Juluś, dzięki... Był miły i owocny, chociaż bardzo męczący, ale to nic odkrywczego
Małgocha, wierzę, że po wertykulacji ledwo żyjesz, a odciski dają znać o sobie... Niestety to czynności które trzeba wykonać, nie ma przebacz... Czym szybciej to zrobimy, tym prędzej będziemy mogli relaksować się na tarasie popijając jasne pełne czy co tam kto lubi ;)
Ewa-tuli, dzięki!
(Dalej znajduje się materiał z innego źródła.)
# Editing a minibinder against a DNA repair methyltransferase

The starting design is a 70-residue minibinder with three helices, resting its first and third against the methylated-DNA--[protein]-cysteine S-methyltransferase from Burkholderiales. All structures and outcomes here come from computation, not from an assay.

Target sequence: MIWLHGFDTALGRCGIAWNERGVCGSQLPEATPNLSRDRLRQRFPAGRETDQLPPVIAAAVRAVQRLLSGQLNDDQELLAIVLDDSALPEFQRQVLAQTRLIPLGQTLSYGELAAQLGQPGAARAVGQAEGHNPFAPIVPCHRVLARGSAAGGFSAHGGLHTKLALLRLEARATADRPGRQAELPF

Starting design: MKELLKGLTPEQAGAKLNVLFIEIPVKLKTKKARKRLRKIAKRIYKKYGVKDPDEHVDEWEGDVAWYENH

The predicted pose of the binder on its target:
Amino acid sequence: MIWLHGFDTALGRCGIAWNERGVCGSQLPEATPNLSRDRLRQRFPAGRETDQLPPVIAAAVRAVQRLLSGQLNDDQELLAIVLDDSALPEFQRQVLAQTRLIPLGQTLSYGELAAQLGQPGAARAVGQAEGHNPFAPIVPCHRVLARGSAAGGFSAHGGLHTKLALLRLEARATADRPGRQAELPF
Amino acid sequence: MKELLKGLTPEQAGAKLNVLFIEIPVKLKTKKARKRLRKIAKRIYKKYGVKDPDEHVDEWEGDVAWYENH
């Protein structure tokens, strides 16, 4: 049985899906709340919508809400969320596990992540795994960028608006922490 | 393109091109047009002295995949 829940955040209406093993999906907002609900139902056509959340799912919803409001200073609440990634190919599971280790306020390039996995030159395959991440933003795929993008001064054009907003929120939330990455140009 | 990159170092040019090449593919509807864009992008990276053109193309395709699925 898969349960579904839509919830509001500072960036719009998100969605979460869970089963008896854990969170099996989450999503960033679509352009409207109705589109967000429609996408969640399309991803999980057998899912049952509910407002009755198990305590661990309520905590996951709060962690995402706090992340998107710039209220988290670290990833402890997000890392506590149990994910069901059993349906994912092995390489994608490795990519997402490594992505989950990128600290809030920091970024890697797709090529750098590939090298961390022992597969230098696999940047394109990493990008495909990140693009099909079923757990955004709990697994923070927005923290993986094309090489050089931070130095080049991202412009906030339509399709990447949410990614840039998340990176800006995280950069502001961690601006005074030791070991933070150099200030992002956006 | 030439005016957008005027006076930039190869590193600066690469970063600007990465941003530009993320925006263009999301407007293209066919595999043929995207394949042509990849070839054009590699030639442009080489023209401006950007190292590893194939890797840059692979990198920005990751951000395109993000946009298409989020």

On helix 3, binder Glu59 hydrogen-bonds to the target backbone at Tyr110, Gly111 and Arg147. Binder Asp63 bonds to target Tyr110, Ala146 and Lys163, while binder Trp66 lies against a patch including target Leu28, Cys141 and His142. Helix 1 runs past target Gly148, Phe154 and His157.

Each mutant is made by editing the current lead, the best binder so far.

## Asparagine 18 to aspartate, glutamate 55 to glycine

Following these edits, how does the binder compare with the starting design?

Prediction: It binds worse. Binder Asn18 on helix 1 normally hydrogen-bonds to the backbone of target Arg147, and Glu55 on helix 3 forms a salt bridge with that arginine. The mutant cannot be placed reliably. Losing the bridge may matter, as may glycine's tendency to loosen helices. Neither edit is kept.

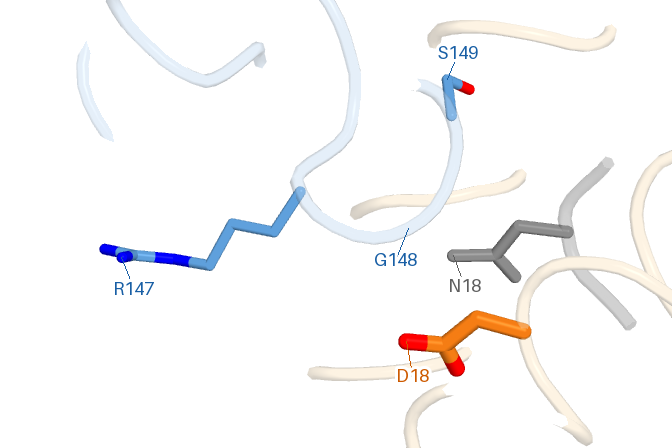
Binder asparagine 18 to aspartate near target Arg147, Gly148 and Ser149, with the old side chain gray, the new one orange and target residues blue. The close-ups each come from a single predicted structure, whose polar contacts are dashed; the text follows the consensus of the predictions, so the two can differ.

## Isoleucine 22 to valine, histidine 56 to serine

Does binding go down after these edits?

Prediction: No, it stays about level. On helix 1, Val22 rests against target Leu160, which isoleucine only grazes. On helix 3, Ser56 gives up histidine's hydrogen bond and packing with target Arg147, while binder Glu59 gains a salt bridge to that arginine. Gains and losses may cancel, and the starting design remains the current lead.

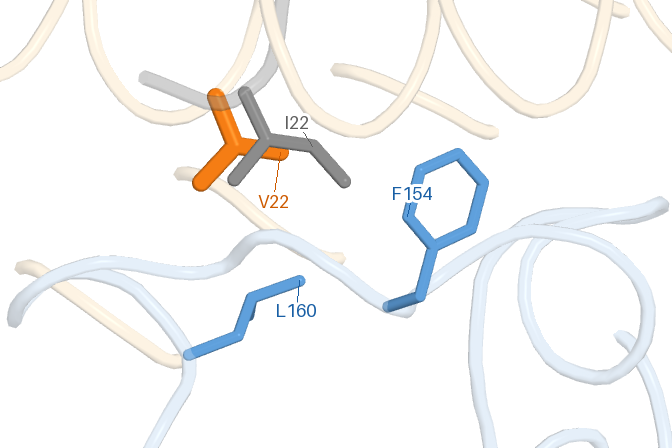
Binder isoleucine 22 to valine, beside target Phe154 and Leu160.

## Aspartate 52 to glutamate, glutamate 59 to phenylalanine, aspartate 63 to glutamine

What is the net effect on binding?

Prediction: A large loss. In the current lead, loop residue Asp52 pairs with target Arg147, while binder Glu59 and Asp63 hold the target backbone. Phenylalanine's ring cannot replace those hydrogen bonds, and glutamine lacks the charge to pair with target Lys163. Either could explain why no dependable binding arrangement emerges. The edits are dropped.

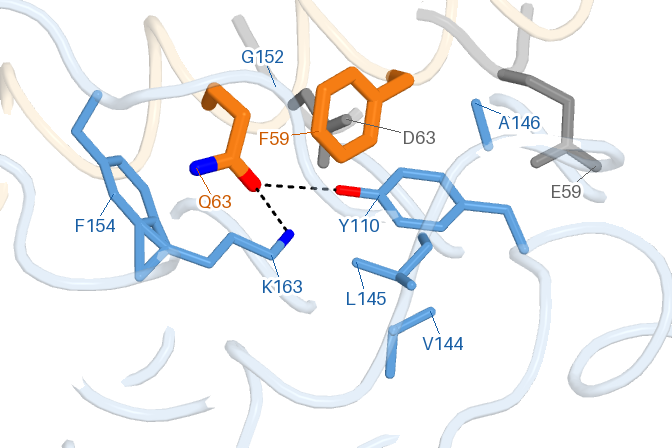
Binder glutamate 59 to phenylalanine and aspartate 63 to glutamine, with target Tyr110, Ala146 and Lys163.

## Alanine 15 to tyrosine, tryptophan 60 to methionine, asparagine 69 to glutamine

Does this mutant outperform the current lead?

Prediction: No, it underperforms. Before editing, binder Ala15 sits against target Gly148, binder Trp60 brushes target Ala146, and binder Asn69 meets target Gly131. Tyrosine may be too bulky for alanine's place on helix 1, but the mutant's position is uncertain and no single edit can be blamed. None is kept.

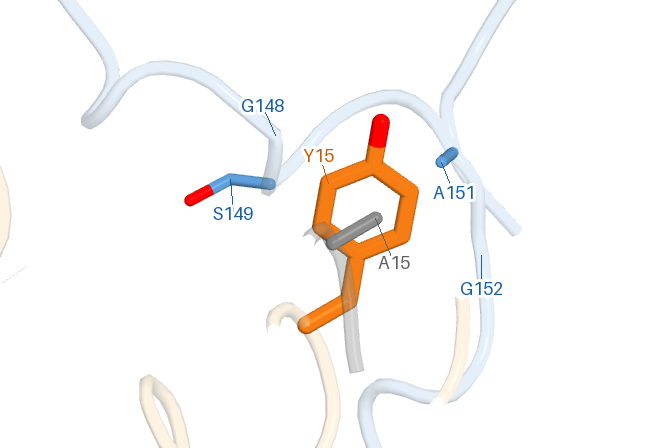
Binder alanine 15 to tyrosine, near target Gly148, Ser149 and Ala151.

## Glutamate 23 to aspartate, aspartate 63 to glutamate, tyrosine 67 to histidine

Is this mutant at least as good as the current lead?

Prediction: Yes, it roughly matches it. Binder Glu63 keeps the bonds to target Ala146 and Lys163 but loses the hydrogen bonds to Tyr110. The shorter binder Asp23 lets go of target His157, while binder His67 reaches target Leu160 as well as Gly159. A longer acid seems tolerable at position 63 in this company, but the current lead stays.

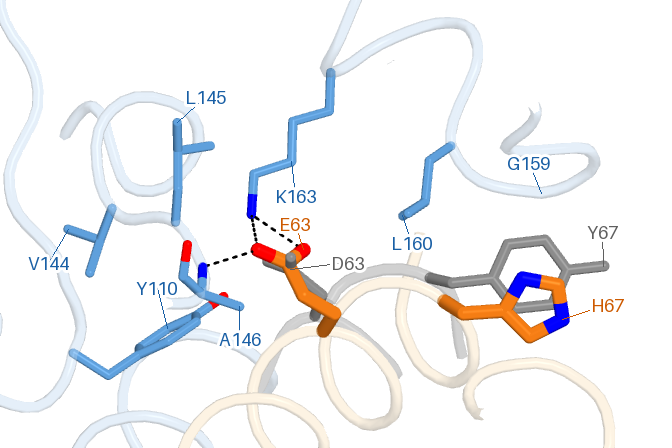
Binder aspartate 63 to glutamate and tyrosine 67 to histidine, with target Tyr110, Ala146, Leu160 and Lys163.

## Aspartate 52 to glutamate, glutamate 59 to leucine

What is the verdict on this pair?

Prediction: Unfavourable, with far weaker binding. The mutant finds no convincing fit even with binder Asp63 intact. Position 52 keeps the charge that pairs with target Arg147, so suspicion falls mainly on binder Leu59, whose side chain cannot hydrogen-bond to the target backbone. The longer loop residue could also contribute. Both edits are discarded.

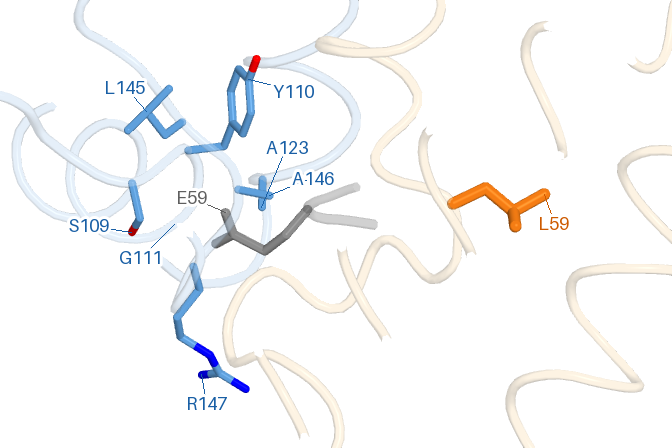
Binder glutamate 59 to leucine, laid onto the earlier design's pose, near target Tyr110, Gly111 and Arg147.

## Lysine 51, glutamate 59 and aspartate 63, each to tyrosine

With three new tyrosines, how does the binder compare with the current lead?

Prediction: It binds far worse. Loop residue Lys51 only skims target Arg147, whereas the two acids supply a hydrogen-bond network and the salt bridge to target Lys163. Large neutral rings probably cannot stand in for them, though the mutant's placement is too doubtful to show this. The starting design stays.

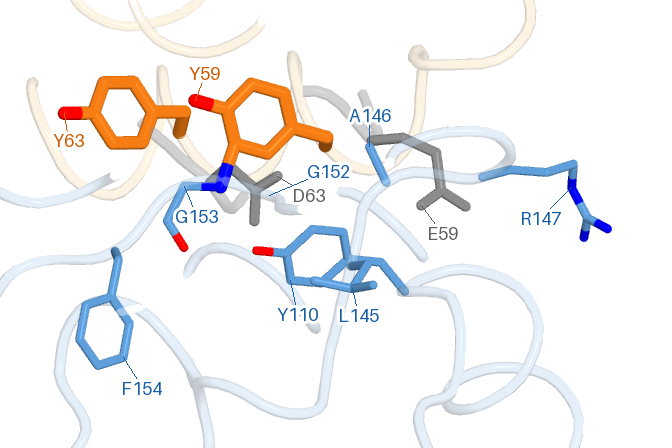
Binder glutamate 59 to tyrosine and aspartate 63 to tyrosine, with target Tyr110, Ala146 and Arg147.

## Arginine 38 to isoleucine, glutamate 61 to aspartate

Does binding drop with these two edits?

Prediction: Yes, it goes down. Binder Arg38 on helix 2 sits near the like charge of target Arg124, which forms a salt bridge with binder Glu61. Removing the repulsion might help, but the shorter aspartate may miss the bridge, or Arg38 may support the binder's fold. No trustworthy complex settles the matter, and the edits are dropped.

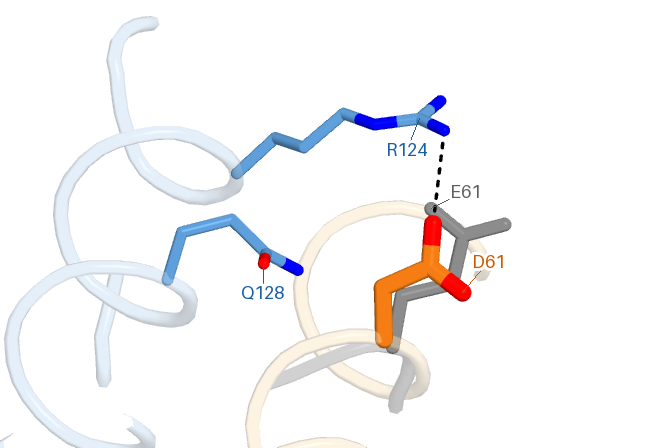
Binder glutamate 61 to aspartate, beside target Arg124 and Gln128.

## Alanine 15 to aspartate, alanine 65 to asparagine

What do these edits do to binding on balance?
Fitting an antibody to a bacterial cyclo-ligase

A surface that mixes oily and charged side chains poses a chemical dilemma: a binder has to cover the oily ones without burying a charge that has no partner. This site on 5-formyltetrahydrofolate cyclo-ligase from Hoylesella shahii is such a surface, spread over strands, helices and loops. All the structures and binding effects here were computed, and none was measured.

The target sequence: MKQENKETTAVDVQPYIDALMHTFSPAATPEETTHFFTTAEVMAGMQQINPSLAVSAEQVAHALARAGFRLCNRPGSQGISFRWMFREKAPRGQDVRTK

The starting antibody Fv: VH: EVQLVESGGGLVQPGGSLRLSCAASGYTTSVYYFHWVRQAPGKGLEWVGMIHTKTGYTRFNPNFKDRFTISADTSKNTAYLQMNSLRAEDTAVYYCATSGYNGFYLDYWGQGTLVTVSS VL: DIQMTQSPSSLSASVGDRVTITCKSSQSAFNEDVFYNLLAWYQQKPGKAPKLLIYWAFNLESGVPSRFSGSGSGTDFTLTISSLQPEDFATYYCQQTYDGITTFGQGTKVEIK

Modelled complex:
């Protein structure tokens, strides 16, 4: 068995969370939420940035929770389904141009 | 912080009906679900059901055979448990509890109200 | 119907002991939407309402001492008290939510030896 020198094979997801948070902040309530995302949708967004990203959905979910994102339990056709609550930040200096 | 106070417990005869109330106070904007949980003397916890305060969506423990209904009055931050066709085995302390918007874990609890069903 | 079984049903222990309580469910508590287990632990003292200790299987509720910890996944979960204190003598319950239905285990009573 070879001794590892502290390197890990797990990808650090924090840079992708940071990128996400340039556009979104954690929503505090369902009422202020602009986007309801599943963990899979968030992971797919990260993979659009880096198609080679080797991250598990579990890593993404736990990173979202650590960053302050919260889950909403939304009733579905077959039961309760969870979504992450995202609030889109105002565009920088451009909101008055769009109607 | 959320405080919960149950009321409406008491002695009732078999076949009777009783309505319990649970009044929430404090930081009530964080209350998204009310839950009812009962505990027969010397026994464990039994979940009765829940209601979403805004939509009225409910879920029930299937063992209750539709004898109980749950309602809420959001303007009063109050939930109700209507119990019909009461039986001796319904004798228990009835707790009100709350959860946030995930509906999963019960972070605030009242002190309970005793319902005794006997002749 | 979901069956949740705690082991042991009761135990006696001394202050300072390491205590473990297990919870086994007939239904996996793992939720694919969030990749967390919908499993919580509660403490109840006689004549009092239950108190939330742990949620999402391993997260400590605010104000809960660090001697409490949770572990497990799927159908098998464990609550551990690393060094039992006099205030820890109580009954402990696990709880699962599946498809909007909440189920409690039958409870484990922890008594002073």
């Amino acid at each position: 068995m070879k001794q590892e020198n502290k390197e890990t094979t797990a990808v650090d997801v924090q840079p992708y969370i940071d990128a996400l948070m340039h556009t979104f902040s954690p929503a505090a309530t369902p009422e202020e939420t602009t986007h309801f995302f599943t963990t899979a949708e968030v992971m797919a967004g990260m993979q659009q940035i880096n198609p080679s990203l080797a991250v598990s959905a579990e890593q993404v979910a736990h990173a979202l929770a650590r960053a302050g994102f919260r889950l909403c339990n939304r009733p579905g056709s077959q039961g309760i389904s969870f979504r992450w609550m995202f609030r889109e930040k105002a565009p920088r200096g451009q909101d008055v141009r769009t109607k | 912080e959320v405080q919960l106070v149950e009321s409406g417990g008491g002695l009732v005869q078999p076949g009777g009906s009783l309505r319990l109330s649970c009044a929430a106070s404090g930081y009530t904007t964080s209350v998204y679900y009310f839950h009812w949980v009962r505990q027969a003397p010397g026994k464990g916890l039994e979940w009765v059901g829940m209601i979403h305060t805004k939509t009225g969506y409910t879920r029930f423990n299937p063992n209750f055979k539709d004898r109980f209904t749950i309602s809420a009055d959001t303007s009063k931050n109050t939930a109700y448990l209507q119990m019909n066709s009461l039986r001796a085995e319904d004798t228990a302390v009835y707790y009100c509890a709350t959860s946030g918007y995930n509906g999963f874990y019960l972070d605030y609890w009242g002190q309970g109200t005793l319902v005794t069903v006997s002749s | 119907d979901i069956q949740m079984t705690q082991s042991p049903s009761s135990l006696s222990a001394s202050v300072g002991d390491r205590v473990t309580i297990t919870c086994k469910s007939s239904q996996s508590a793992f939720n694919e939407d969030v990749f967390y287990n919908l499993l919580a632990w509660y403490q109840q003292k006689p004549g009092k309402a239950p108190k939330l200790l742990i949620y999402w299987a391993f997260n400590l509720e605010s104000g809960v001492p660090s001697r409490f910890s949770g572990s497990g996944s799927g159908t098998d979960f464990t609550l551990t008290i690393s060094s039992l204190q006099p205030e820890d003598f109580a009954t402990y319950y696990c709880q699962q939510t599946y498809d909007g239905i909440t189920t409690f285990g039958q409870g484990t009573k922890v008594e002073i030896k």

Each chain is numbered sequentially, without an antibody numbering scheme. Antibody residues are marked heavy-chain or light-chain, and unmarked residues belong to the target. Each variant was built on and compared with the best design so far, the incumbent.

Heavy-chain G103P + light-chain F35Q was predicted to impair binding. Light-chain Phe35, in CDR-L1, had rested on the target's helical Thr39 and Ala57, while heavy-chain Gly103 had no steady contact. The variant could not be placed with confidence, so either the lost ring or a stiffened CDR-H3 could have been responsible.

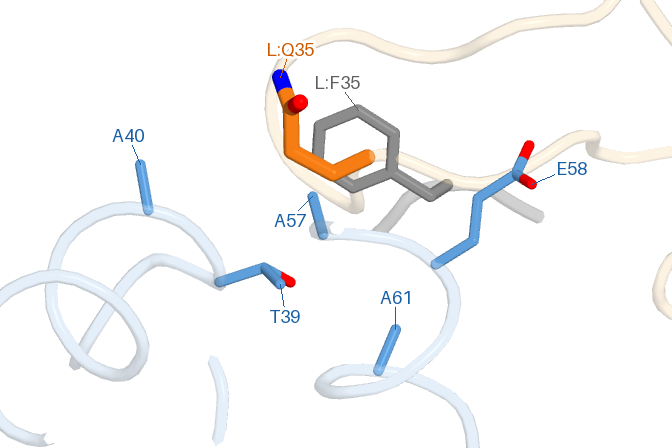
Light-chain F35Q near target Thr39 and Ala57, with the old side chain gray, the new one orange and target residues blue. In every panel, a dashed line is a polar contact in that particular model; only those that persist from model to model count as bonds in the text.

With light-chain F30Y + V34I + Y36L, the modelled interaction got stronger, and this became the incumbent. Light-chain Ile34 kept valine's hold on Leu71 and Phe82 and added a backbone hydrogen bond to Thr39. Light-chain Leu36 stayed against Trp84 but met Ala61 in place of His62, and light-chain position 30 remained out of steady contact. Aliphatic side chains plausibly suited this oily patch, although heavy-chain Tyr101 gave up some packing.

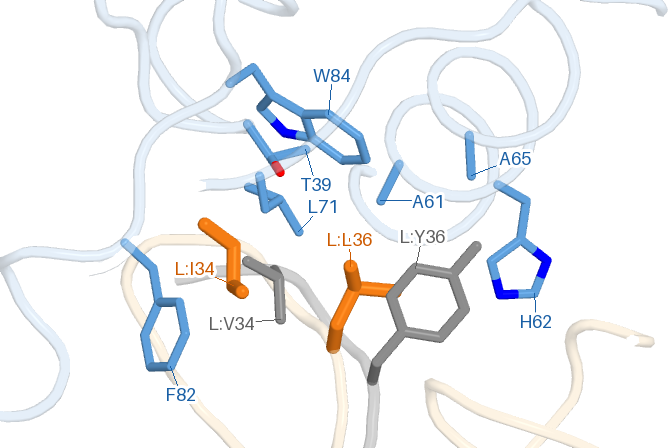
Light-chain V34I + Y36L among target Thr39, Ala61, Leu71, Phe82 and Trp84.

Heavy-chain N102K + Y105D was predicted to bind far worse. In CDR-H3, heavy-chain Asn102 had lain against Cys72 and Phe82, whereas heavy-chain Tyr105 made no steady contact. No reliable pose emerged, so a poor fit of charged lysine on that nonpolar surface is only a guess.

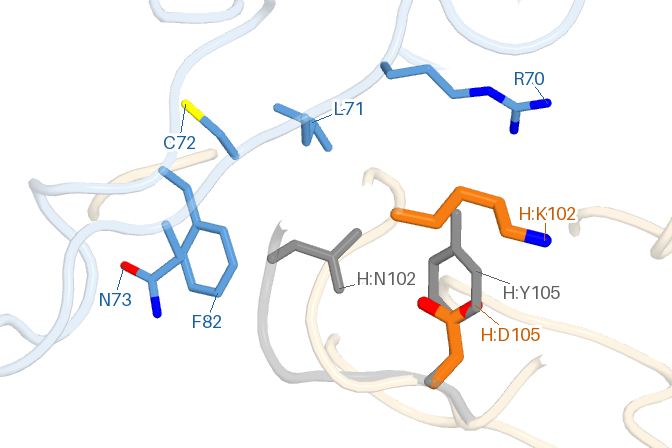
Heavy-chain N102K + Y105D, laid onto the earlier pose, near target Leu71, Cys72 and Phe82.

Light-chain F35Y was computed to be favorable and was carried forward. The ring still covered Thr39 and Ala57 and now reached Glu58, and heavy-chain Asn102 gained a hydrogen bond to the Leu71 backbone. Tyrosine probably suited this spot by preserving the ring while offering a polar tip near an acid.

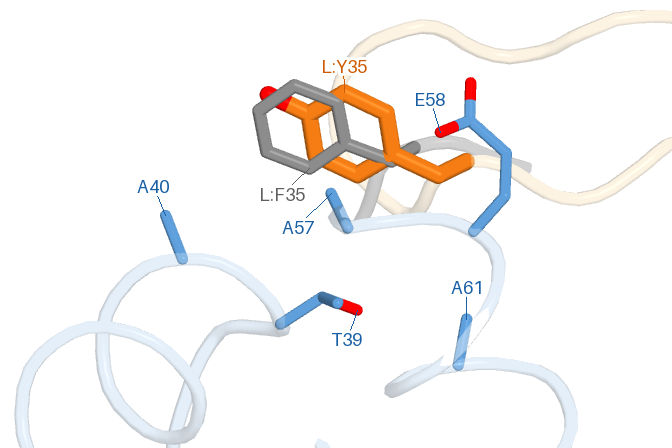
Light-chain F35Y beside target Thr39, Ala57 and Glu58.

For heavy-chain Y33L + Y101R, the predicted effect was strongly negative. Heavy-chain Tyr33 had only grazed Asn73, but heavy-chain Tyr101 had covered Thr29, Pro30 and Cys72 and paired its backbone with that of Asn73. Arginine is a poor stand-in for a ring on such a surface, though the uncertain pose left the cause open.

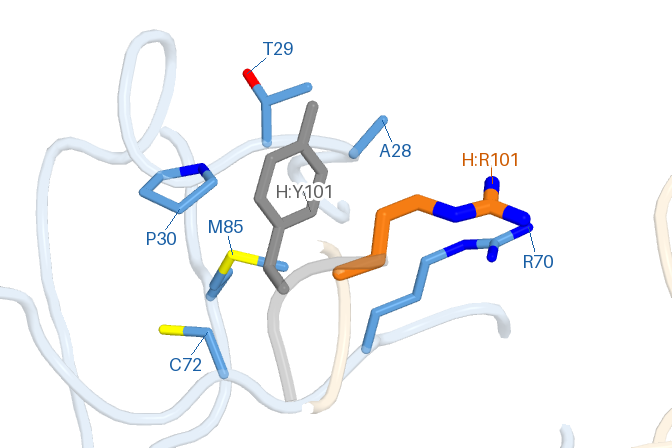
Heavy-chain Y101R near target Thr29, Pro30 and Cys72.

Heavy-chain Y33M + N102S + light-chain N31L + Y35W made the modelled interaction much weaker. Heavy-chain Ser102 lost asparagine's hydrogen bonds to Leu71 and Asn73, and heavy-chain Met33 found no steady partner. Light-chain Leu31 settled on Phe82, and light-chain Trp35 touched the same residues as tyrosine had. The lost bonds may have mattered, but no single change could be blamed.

Z kręgosłupem miało być ostrożnie, ale póki co ledwo się ruszamy... Gorąca kąpiel trochę pomaga, jutro będzie człowiek znowu jak nowy ;) Cieszę się, że Ci się podobają donice z przodu!
Ewa-maj, lecę sprawdzić co zrobiłaś poza kopaniem dołów ;)
Diamenciku, witam serdecznie!
Maju-kotkowa, dziękuję za dobre słowo w kwestii aranżacji frontu - starałam się, żeby ładnie to wyszło, teraz tylko czekać na hortensję bukietową i jej kwitnienie... Lecę zaraz zobaczyć co u Ciebie w ogrodzie
Joluś, tak to bywa z planami - najpierw w głwoie je układamy, a potem wdrażając je w życie często zmieniamy je o 180st.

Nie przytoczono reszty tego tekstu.